Investors bought in to the promise big time. At its height, Theranos was worth $9 billion and Holmes topped the Forbes list of the richest self-made women in 2015 and was hailed as the next Steve Jobs. (She even wore black turtlenecks like Jobs.)
Only one problem. The technology didn’t work. It never did.
This should sound familiar. In the world of cell cultured meat, we hear all time about “disrupting” the meat industry with grandiose future promises.
Yet, the promises have so far failed to yield much of anything tangible.
To the contrary, some scientists are raising serious questions about the scientific viability of cell cultured meat produced at a large enough scale to be meaningful.
The verdict finding Elizabeth Holmes guilty of defrauding investors should be a wake-up call to every start-up and investor placing a bet on cell cultured meat. You may believe in the vision, but you better be sure you have evidence to back it up.
Here are five takeaways from the trial relevant to the cell cultured meat sector.
1. You cannot endlessly rely on future hopes and dreams.
Holmes claimed she did not intend to defraud investors because she believed that even if the technology was not currently working, it would improve in the future. This is a familiar refrain we hear in cell cultured meat: just give it more time. Except science has limitations, and you cannot keep making promises that have no basis in reality. At some point, you have to cut your losses, and be honest about what’s possible. And obviously you cannot claim the technology works when it does not.
2. You can commit fraud even if you rely on scientists.
Another defense Holmes tried was to place the blame on her scientists and really anyone else in the company other than herself. This too was rejected because as CEO, in addition to being the one pitching to investors, she is ultimately responsible for all claims made by her own company. In cell cultured meat, we are also seeing non-scientists as CEOs who must rely on others for success. This is fine, but you need to have scientists who know what they are doing, and you have to listen to them when they warn you about problems.
3. Attracting high-profile investors and board members will not save you.
Holmes was extremely connected in certain circles. She was able to attract the likes of two former Secretaries of State (Henry Kissinger and George Shultz) as board members and media mogul Rupert Murdoch as an early investor.
Similarly, some cell cultured meat companies point to celebrities such as Leonardo DiCaprio as investors. But all that matters is, are you telling the truth and can you deliver on the promises?
4. Firing and threatening employees is never a good strategy.

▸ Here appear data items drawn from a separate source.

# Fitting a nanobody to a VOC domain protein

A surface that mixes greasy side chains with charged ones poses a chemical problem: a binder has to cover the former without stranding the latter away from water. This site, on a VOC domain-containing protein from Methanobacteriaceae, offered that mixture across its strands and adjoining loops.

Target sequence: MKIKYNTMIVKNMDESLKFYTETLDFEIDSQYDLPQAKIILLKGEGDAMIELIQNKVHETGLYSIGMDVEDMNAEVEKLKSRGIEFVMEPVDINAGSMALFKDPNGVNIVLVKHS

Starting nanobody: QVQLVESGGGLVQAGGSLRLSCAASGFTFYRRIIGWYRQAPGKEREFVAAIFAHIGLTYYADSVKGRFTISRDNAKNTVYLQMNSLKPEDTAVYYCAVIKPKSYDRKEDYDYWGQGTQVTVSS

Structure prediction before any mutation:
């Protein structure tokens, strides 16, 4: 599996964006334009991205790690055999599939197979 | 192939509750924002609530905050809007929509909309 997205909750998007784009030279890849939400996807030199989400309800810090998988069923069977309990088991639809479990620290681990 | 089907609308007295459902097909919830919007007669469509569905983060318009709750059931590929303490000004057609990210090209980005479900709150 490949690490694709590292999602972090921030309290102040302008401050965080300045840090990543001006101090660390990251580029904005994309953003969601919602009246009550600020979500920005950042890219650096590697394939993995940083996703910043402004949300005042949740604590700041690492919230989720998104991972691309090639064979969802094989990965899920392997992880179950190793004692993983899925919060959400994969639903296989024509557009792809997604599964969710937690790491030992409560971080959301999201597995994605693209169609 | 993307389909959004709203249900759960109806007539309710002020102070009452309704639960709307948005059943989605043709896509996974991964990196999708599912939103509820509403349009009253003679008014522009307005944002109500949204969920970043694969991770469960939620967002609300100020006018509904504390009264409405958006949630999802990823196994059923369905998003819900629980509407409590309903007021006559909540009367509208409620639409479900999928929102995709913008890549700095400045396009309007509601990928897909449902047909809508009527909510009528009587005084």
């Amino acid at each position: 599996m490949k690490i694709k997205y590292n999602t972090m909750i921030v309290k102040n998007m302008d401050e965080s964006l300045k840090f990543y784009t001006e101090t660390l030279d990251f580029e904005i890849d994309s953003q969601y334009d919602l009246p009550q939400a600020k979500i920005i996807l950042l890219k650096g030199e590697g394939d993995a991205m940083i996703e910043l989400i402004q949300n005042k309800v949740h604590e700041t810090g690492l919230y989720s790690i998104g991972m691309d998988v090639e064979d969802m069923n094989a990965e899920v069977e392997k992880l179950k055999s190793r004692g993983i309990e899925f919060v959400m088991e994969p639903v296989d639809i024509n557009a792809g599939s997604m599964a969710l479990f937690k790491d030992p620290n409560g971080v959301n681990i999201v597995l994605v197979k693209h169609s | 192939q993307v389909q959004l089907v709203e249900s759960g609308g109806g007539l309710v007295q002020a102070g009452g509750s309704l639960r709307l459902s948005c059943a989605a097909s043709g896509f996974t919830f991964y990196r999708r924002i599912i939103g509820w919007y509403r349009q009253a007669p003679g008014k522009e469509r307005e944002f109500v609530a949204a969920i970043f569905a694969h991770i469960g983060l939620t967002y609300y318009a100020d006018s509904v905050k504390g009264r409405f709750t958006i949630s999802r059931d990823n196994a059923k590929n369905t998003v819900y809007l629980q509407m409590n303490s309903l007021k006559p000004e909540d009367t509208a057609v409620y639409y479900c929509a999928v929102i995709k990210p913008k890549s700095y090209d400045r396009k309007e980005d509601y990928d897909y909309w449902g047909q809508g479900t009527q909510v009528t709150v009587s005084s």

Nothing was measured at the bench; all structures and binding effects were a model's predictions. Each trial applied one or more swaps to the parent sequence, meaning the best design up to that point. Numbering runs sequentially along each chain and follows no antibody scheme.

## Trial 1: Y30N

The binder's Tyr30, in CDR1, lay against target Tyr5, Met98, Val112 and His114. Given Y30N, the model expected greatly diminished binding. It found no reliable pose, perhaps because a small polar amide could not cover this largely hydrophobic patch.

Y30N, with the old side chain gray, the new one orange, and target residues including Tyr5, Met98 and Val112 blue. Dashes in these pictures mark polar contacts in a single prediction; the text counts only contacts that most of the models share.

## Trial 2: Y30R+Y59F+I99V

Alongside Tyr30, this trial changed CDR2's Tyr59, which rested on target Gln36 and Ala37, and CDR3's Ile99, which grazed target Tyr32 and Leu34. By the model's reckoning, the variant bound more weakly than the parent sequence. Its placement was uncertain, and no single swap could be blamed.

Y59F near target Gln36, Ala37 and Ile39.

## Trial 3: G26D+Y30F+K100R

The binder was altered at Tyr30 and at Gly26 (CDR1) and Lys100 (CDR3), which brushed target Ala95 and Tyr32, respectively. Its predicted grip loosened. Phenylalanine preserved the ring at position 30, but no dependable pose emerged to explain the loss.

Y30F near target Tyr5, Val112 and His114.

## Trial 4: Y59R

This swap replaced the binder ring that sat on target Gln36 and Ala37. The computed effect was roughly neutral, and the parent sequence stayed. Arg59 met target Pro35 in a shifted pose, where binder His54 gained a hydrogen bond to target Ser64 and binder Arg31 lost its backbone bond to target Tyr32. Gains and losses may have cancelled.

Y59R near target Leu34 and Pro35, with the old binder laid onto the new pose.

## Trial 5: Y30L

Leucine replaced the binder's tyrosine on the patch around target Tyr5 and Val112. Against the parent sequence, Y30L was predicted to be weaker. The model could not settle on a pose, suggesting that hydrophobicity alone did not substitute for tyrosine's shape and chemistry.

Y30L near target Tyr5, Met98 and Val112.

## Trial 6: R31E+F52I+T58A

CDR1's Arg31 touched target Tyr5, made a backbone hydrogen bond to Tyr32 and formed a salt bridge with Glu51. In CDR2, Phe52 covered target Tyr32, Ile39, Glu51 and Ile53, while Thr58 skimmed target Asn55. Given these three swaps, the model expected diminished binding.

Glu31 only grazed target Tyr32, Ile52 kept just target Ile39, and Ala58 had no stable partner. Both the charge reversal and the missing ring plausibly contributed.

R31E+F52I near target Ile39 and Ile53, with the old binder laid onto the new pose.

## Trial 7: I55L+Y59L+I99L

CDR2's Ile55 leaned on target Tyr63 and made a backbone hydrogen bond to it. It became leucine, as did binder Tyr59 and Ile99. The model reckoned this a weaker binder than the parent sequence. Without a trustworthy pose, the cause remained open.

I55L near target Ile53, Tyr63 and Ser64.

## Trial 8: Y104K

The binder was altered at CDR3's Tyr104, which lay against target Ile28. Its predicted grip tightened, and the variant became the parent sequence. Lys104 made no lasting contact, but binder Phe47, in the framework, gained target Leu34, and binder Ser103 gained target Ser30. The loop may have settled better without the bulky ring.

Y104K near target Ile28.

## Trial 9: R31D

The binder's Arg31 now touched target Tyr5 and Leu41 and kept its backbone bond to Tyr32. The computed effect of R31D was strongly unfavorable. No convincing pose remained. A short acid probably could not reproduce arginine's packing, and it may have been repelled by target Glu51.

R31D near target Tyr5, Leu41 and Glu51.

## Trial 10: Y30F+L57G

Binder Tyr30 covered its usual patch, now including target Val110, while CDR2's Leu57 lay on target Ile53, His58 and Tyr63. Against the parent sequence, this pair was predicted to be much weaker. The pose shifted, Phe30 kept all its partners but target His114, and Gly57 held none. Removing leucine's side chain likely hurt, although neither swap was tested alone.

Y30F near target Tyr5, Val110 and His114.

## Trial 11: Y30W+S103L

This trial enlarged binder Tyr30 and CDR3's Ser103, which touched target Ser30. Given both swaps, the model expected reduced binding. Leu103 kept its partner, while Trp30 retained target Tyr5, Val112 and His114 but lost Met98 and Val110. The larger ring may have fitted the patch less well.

One of the biggest red flags at Theranos was when the company started threatening employees who voiced concerns internally. (Two ex-employees later became key whistleblowers to expose the fraud.)
Hire good people, trust their expertise, and then treat them with respect.
5. Claiming “trade secrets” is no excuse for lack of transparency.
Often when reporters pressed Holmes for details on how exactly the technology worked, she would claim she was protecting “trade secrets.” She even made this claim in withholding key information from her board members and partners.
Similarly, when pressed on such sticky matters such as, exactly what is in the growth medium for culturing cells, we often cannot know because such information is “proprietary.” Maybe so but when it comes to food, consumers have a heightened expectation of transparency.
Finally, the biggest lesson may be that raising insane amounts of money from gullible investors does not mean you have a viable business model. Start-ups, investors, and advocacy organizations should all learn from these lessons and adjust their rhetoric and expectations accordingly.
Will one of the current cell cultured meat companies attracting hundreds of millions of dollars follow in footsteps of Theranos? Time will tell. The truth comes out eventually.